Sunday, 19 May 2013

Our Father who art in heaven

Chapter 1: Early Memories..

My oldest memory of HIM was seeing my Dad walking from one room to another with an incense stick in his hand. He would step out of his bath wrapped in a white cloth and perform puja. After puja he would take a black colored stick and walk across to all the rooms. I used to find this exercise strangely calming. The rhythmic pattern of his hand movement…..the circle of smoke that used to form in the air….the soothing smell that engulfed the surrounding.  It was a part of my regular routine…a kind of a prayer.
As I grew up another distinct memory nested within the deepest crevice of my heart.  After her daily puja my mother would sit with her hands folded, and tears would roll down her cheek. I used to stand at the edge of the door, silently and watch, as a silent hand reached out to her and comfort her.I still wonder if those tears were of gratitude or complaint. But they rolled down every day…relentlessly.
I think it was because of these early memories that I could never grow up and ask for anything from HIM. Every day when I folded my hands and stood in front of him, words fell short for me. But somewhere deep down I knew that HE knew. And that comforted me. And if ever under pressure I had to ask for something, I felt guilty.




Chapter 2: The Meeting..

It was a regular day. I hurried through the morning chores, packed the lunchbox for my husband and myself and rushed to take a shower.  Once I was dressed, I walked into the ‘puja ghar’ and lighted the incense stick. Suddenly the room around me was filled with thick smoke from the incense. Though the smoke engulfed me, I hardly felt claustrophobic; rather the soothing fragrance of sandalwood calmed my senses. Suddenly the room around me melted into thin air…and I found myself standing in a beautiful garden. Though I couldn’t see the ground beneath my feet I could walk around the heavenly garden. There were flowers around me and some of them were so beautiful that I felt that looking at them for too long would stop my breath. I had no clue where I was. Next thing I know I was doing that most of the people of our generation will do when they are in such a situation (no, I was not google-ing). I reached out for my mobile phone, only to realize that I’m no longer at my home. Now the situation slowly started to sink in. I saw a pristine lake in front of me and walked towards it.

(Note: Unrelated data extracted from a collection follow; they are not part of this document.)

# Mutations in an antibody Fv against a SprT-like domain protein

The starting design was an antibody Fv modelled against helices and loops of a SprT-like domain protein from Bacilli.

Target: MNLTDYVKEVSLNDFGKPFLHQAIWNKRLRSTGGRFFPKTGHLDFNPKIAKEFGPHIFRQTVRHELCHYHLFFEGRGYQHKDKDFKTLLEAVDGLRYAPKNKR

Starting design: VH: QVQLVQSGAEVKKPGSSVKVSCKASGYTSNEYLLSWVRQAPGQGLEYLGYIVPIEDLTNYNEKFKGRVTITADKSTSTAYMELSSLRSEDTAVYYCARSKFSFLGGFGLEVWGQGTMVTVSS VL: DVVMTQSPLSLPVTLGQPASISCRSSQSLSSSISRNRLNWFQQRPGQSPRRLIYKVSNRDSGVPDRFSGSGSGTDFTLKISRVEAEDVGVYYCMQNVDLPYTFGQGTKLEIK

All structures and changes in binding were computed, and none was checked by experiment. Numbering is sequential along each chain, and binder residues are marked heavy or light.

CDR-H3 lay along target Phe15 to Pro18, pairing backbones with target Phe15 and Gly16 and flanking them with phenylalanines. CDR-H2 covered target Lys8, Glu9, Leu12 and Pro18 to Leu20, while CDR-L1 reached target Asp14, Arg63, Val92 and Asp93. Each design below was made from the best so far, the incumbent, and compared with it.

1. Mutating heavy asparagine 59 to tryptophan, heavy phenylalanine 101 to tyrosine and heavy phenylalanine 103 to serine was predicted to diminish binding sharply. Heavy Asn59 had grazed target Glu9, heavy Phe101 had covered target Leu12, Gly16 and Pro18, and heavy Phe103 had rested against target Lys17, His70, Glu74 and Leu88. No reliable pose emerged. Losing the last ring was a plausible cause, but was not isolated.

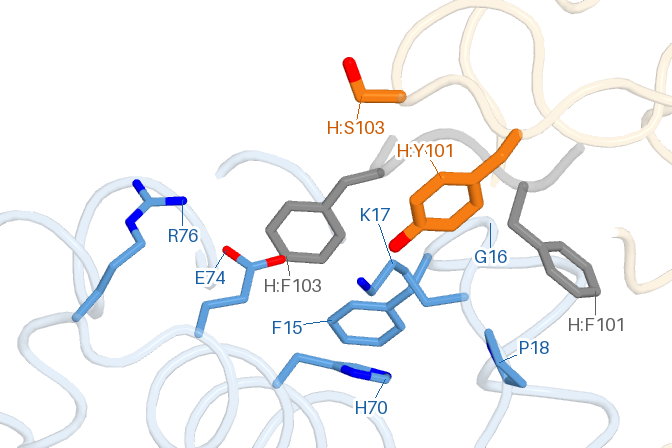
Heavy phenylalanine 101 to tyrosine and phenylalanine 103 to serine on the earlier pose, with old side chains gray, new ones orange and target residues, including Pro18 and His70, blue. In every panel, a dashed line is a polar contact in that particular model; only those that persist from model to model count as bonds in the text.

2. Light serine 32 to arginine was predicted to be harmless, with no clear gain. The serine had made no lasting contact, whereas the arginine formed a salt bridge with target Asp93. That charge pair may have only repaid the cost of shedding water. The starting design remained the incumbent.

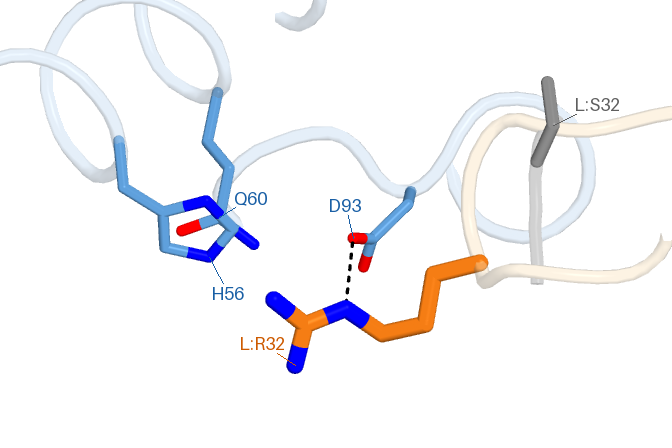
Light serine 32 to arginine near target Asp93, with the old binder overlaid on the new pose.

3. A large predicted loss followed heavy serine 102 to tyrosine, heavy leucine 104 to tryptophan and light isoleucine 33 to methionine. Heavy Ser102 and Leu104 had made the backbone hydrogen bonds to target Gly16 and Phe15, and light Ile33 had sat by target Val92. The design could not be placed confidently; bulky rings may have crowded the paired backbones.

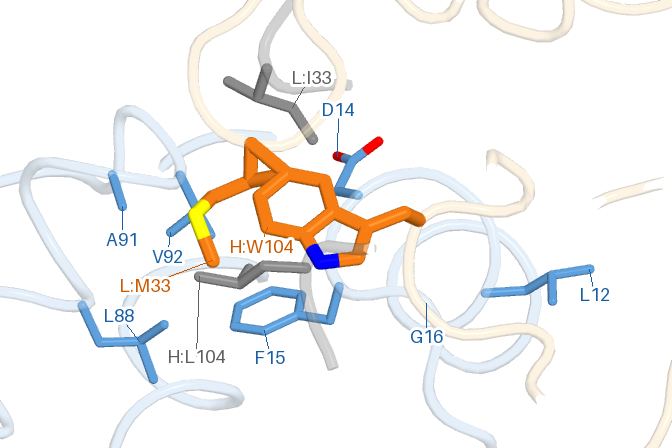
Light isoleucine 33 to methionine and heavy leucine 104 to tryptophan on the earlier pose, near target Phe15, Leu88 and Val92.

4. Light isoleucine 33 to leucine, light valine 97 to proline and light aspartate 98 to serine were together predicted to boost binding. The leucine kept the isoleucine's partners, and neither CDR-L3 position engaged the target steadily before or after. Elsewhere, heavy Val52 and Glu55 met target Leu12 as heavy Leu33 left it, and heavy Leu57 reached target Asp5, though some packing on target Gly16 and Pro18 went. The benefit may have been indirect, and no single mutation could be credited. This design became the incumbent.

I sat down on a bench and my mind raced back.
 “How did I reach here?” I was at home, doing my daily prayer…then how did I land up here?
“What is this place? Though I’ve never been here, I have seen this place. More like, I have experienced this place very closely. Just while I was pondering hard about how I reached this place, I felt a presence around me.
I looked up to see an elderly man sitting across the bench and looking at me. It was the most kindest look I have ever seen (the extra stress is intentional). His eyes were like the huge shady tree that comforts you on a scorching day. I looked baffled, as he smiled as if he knew me since ages. I quickly composed myself, and mumbled, “I think I’m kind of lost here. Any idea where this is?”
On hearing this he laughed. His voice was like the soft gurgle of a flowing waterfall. He said, “You mean that you were lost so long, and have finally found your way”. I looked puzzled, and before I could say anything else, he spoke again, “You are in heaven my child, and I’m God”.
I had more than required reasons to laugh him off, but I didn’t. Instead I looked around me, and then looked at the man sitting just inches away from me. It was then I realized why the place looked familiar, this is what I had always imagined heaven would look like.
Then I heard him speak, “How are you doing, my child?” I looked up; tears were swelling in my eyes.  “Is there anything you want to tell me”, he added.
The tears rolled down.
My heart was almost bursting out of its seams. At that point there was so much to ask for, so many requests to make, so many questions to be answered, and I didn’t know where to start from. But when I spoke, all I could say was, “How are you doing? Please take care of yourself.”
He took my hands in his, and smiled. This time I saw tears in HIS eyes.